Work order
From the listing below, set down exactly the lines between the one holding "F5Y with target Pro28, Trp29 and Gly115." and the one holding "Scientist: Does H14F alone impair binding?", inclusive. No other line is wanted.

(Records supplied Opens)

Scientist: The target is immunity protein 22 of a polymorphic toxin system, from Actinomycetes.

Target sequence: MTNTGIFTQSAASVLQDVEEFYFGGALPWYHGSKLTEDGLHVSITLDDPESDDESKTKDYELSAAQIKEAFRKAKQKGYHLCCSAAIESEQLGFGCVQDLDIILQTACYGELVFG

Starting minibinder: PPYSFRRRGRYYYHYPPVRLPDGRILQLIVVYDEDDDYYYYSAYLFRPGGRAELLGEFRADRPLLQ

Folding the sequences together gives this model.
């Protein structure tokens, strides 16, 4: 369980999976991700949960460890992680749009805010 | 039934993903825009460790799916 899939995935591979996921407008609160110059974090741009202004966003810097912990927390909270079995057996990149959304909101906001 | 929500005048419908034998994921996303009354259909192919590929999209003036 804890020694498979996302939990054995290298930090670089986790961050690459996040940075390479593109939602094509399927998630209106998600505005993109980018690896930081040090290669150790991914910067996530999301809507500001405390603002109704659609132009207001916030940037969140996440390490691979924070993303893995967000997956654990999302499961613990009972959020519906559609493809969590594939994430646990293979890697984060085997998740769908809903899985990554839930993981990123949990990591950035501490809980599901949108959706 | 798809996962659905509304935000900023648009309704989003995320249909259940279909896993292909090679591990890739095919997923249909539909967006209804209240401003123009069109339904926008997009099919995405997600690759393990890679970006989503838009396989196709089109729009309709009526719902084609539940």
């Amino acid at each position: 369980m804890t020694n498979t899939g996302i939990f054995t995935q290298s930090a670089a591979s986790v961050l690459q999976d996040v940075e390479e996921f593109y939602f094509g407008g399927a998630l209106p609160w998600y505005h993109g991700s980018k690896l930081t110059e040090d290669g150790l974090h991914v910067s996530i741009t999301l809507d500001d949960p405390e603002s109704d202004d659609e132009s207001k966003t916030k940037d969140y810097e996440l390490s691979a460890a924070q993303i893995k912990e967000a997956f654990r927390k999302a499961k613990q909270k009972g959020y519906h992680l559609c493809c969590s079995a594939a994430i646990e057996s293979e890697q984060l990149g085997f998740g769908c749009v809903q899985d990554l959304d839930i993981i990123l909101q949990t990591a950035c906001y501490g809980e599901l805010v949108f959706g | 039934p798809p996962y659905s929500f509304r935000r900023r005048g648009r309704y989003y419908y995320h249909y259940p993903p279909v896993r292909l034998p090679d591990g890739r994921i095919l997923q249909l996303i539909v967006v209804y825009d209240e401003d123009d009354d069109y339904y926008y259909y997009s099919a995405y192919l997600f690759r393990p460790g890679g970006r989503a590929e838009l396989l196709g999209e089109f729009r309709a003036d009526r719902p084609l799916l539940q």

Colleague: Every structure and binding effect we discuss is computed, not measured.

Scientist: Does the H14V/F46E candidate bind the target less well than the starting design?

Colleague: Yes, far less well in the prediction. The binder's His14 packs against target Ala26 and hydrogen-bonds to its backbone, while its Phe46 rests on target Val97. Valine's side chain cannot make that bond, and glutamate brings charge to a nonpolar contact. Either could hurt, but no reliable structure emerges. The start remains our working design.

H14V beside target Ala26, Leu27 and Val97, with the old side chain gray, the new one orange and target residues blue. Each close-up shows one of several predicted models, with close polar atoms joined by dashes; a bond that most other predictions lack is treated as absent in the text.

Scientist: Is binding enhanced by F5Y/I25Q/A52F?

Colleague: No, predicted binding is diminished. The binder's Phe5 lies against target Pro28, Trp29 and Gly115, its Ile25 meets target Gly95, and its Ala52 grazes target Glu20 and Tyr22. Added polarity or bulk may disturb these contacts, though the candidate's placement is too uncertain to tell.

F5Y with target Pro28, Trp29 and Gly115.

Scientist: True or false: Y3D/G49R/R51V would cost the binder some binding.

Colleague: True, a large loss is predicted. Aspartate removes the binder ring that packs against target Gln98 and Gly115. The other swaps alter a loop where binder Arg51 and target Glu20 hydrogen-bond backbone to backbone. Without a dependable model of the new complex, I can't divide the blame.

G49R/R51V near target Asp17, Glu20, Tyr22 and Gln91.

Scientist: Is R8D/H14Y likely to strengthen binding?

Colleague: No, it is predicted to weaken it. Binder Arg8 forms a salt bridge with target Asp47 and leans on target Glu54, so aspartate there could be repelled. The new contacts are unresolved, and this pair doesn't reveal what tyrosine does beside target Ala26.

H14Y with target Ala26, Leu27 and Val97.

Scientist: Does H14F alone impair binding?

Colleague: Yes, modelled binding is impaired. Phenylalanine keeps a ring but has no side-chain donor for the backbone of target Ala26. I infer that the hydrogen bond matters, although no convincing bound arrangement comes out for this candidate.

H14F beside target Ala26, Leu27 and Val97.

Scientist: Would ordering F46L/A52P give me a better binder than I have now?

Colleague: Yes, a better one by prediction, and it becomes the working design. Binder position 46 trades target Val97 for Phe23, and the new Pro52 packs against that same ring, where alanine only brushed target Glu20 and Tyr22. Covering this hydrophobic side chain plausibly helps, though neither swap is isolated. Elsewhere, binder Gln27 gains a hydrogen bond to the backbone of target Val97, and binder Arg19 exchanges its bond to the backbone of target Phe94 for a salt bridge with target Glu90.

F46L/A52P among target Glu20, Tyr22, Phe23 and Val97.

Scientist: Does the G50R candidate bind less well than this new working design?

(Records supplied Closes)

Response
F5Y with target Pro28, Trp29 and Gly115.

Scientist: True or false: Y3D/G49R/R51V would cost the binder some binding.

Colleague: True, a large loss is predicted. Aspartate removes the binder ring that packs against target Gln98 and Gly115. The other swaps alter a loop where binder Arg51 and target Glu20 hydrogen-bond backbone to backbone. Without a dependable model of the new complex, I can't divide the blame.

G49R/R51V near target Asp17, Glu20, Tyr22 and Gln91.

Scientist: Is R8D/H14Y likely to strengthen binding?

Colleague: No, it is predicted to weaken it. Binder Arg8 forms a salt bridge with target Asp47 and leans on target Glu54, so aspartate there could be repelled. The new contacts are unresolved, and this pair doesn't reveal what tyrosine does beside target Ala26.

H14Y with target Ala26, Leu27 and Val97.

Scientist: Does H14F alone impair binding?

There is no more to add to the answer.